Colorado State University, USA
Delphine Farmer received her BSc in Chemistry from McGill University before her MS in Environmental Science, Policy and Management and her PhD in Chemistry from the University of California at Berkeley. She held a NOAA Climate and Global Change Postdoctoral Fellowship at the University of Colorado at Boulder before joining that faculty in the Department of Chemistry at Colorado State University. Her work focuses on the development of new analytical techniques to study human influences on atmospheric chemistry and biosphere-atmosphere exchange of reactive trace gases and particles. Delphine received a Hermann Frasch Foundation Award in 2012 and an Arnold and Mabel Beckman Young Investigator Award in 2013
Fudan University, China
Dr. Weihua Song is currently a full professor of Department of Environmental Science and Engineering at Fudan University. He received a B.S. in Environmental Chemistry and M.S. in Environmental Engineering from Nanjing University in 1999 and 2002. He completed his Ph.D. with Professor Kevin E. O’Shea at Florida International University in 2006. He was a postdoctoral fellow, working with Prof. William J. Cooper at University of California, Irvine from 2007 to 2010. His research interests are in the area of Environmental Chemistry. Particularly, he focuses on the occurrence, transformation, and fate of emerging contaminants in aqueous environments.
Swiss Federal Institute of Aquatic Science and Technology, Eawag
Lenny Winkel is an Associate Professor of Inorganic Environmental Geochemistry at ETH Zurich and Eawag, the Swiss Federal Institute of Aquatic Science and Technology. She did her undergraduate studies in Geology at Utrecht University in the Netherlands and obtained her Ph.D. in Geochemistry in 2006 from ETH Zurich. Dr.

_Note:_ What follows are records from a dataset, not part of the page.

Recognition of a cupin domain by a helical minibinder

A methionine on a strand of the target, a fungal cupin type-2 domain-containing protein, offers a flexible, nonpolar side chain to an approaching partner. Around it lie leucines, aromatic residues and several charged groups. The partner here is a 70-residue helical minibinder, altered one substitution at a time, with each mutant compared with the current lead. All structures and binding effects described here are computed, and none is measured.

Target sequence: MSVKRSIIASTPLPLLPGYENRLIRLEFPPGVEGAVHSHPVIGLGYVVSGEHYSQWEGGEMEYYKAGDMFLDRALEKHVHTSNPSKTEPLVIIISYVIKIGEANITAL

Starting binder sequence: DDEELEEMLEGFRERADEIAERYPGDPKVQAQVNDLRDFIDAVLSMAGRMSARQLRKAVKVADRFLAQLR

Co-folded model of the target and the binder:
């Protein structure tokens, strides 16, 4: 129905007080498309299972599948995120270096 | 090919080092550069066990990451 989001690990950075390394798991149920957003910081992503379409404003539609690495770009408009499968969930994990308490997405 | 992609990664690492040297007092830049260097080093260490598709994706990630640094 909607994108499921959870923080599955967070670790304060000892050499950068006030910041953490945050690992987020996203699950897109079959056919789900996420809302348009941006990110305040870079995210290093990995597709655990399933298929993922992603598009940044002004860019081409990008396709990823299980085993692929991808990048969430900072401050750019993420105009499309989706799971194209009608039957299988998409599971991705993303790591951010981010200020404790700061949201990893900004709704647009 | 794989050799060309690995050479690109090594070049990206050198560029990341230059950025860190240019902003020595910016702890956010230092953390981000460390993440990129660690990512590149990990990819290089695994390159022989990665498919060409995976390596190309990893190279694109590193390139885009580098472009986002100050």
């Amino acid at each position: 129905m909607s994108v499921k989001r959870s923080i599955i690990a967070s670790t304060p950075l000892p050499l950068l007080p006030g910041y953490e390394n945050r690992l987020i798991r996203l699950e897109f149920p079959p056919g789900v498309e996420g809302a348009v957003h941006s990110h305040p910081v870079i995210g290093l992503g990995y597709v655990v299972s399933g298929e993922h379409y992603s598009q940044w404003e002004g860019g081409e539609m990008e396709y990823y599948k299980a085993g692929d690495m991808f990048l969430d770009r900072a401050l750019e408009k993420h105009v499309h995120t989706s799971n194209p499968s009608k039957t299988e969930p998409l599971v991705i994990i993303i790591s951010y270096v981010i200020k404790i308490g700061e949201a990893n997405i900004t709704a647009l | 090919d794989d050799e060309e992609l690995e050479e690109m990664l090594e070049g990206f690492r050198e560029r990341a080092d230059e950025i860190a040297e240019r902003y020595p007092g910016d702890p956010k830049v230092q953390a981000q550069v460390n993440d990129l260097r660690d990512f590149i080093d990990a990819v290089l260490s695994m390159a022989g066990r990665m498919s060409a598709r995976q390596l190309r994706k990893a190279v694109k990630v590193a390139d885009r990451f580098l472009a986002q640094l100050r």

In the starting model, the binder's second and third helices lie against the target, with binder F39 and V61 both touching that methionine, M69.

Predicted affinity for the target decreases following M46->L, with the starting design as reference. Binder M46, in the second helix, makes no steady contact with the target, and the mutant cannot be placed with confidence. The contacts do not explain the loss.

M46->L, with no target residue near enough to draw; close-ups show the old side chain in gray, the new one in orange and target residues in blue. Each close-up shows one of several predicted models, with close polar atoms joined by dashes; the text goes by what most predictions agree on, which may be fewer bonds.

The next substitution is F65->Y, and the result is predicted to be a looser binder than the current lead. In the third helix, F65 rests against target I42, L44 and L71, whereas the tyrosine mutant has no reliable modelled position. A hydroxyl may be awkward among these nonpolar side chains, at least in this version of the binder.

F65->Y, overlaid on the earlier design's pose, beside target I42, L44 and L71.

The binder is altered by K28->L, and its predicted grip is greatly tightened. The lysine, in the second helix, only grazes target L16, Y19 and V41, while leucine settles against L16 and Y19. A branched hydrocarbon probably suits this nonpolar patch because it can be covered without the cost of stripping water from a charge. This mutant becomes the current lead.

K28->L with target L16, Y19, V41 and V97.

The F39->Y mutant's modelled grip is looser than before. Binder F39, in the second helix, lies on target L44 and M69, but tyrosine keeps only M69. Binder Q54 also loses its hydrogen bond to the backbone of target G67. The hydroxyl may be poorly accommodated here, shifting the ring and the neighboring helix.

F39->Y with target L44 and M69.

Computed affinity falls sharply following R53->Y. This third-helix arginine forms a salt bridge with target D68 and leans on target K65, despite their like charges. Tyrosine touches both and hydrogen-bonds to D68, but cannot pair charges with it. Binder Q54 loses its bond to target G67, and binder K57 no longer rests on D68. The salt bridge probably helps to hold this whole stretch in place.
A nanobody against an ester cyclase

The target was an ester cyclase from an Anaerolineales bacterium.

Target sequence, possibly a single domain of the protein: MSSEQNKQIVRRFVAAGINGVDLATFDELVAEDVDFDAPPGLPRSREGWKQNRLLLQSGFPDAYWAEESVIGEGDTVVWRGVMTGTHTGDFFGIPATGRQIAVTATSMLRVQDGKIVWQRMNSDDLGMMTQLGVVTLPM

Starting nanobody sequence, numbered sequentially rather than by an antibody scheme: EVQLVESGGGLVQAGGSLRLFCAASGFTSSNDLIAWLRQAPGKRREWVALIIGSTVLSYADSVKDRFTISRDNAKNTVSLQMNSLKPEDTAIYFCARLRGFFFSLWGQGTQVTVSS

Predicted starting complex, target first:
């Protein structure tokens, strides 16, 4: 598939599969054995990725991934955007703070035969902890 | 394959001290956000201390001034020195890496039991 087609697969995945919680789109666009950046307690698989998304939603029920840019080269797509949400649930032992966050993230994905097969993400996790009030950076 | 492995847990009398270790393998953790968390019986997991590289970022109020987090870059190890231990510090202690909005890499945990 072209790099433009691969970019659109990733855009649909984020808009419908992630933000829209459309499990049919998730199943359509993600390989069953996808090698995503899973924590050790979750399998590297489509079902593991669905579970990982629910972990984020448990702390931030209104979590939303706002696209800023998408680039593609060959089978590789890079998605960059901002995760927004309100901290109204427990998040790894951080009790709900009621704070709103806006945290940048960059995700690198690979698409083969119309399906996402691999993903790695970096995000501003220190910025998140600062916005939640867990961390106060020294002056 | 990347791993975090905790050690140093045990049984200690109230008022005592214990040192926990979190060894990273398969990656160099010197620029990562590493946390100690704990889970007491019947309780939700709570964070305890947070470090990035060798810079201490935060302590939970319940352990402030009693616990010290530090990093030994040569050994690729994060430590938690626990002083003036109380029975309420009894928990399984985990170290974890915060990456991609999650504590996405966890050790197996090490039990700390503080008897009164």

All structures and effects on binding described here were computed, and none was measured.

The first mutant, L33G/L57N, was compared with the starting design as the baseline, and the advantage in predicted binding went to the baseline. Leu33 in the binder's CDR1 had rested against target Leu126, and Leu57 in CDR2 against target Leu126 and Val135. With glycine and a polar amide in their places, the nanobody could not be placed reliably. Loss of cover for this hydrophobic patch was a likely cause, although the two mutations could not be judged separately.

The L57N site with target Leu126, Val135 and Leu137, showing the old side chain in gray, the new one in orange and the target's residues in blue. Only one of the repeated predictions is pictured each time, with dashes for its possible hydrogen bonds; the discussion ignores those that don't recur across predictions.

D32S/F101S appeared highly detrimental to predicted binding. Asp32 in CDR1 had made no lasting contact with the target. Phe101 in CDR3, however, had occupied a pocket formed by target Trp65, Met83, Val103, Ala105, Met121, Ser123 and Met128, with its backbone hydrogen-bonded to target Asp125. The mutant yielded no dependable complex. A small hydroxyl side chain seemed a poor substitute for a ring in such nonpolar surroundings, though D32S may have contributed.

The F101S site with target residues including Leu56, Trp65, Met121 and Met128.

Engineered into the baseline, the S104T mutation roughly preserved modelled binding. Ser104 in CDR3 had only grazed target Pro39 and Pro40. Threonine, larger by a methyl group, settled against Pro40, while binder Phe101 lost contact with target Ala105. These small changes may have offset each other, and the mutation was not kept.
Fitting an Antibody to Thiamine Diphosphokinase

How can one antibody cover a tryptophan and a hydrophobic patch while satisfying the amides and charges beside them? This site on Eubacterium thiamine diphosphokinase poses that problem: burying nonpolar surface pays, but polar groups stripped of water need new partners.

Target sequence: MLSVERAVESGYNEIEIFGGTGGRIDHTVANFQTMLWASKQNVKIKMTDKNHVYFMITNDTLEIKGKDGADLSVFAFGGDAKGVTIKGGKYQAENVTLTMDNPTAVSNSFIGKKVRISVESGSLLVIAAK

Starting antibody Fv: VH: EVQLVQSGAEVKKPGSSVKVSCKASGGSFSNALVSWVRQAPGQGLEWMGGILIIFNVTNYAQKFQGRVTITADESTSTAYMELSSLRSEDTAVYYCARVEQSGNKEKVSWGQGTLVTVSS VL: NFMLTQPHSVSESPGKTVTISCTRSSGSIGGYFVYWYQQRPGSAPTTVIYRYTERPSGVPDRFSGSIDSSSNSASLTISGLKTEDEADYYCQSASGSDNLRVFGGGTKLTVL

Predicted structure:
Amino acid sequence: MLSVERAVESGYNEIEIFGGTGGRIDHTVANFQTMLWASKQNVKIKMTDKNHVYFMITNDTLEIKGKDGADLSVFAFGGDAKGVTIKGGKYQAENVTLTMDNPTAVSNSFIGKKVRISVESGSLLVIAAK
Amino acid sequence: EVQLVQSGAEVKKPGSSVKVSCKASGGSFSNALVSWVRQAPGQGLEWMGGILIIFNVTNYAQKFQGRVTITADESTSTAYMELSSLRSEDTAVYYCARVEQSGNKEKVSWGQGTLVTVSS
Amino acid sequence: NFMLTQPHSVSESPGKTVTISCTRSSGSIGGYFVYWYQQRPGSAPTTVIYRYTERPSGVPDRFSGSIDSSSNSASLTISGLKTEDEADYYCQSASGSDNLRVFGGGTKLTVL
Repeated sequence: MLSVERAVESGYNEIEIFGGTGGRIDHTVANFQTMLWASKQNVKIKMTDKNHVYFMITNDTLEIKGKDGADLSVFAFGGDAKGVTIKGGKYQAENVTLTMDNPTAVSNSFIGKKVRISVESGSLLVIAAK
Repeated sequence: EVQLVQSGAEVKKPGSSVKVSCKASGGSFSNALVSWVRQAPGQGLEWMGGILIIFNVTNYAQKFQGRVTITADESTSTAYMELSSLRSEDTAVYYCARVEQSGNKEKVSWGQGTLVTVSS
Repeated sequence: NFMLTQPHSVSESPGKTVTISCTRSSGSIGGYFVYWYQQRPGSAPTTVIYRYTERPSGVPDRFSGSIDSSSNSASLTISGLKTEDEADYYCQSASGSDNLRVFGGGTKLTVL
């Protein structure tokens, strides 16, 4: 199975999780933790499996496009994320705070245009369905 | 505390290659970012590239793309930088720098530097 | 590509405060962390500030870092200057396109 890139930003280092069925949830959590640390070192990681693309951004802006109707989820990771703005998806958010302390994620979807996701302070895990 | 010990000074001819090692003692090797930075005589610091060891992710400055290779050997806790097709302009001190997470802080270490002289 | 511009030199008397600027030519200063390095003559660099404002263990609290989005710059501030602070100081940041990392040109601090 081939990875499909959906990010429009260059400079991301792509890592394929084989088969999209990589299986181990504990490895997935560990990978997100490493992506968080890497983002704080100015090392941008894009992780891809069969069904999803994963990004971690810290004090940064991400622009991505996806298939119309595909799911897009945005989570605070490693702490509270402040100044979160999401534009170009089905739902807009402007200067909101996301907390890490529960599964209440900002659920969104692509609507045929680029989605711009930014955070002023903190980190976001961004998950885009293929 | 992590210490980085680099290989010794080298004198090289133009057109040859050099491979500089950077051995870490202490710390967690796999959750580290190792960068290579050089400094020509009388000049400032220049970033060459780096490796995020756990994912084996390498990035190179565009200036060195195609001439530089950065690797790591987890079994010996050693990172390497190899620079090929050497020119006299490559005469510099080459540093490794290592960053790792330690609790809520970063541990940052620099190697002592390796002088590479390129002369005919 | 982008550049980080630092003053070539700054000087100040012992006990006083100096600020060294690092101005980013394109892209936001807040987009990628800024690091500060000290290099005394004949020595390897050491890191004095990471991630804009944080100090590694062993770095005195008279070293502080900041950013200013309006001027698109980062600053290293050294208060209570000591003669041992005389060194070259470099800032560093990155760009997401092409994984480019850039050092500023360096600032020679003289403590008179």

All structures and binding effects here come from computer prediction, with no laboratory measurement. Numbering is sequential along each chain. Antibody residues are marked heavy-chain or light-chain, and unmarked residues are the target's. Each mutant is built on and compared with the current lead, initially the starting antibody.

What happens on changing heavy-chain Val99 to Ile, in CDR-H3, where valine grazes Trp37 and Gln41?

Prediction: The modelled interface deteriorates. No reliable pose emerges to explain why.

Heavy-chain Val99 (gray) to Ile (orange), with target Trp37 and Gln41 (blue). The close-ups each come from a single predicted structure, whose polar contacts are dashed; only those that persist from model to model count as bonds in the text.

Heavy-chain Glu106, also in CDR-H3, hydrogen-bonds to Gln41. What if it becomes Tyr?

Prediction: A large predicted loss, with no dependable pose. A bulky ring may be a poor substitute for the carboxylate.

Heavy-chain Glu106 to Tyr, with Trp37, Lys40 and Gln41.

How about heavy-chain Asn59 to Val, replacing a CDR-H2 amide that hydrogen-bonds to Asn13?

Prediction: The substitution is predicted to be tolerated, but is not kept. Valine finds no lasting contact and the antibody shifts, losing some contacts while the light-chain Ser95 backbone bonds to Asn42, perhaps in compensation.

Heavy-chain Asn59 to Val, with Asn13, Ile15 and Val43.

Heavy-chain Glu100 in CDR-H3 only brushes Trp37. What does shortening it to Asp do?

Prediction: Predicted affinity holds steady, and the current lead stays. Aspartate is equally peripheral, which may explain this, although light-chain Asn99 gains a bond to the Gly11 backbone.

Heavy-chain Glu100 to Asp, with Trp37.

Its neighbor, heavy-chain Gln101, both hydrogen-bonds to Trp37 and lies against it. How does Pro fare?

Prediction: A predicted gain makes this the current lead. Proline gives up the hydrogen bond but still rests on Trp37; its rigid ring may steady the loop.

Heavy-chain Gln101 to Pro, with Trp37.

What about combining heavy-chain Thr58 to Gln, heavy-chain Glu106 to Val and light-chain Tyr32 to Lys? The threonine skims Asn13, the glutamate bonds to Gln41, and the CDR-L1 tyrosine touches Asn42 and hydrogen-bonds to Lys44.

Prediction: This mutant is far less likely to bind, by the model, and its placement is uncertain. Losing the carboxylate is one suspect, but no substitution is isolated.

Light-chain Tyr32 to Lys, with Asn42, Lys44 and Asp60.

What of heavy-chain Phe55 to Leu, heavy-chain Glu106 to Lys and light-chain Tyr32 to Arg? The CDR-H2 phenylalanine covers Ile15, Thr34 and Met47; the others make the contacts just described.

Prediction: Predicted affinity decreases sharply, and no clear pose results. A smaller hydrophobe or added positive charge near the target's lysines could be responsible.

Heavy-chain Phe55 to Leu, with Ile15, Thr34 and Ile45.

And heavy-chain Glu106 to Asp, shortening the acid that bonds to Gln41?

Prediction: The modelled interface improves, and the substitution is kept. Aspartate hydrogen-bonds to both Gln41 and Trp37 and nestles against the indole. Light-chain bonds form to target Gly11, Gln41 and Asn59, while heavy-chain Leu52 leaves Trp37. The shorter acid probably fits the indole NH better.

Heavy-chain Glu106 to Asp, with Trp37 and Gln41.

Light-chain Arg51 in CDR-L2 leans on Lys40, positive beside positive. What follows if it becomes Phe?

Winkel then did her postdoctoral research at Eawag as well as at the University of Grenoble (France), University of Aberdeen (UK) and the Technical University of Crete (Greece) in the frame of an EU-funded research project. Her postdoctoral research focused on broad-scale predictions of arsenic in groundwater and environmental transformations of trace element species. In 2011, she was awarded a Swiss National Science Foundation (SNSF) Professorship for her project investigating the global biogeochemical cycle of selenium. Her current research is aimed at understanding the processes controlling the biogeochemical cycling and environmental distribution of trace elements, and the effects of climate and environmental changes on these processes, through modelling, field and laboratory studies. A further focal point is the development of novel analytical methods to quantitatively and qualitatively analyze trace elements in different environmental matrices.
York University, Canada
Cora Young is an Associate Professor and Guy Warwick Rogers Chair in Chemistry at York University. Dr. Young’s research team focuses on the development and use of state-of-the-science analytical techniques to probe chemical mechanisms relevant to indoor and outdoor air quality, pollutant fate and transport, as well as climate change. She completed her BSc and PhD in chemistry at the University of Toronto, followed by a postdoctoral fellowship at the National Oceanic and Atmospheric Administration (NOAA) in Boulder, Colorado. She began her independent career as a faculty member at Memorial University in 2012, before moving to York University in 2017.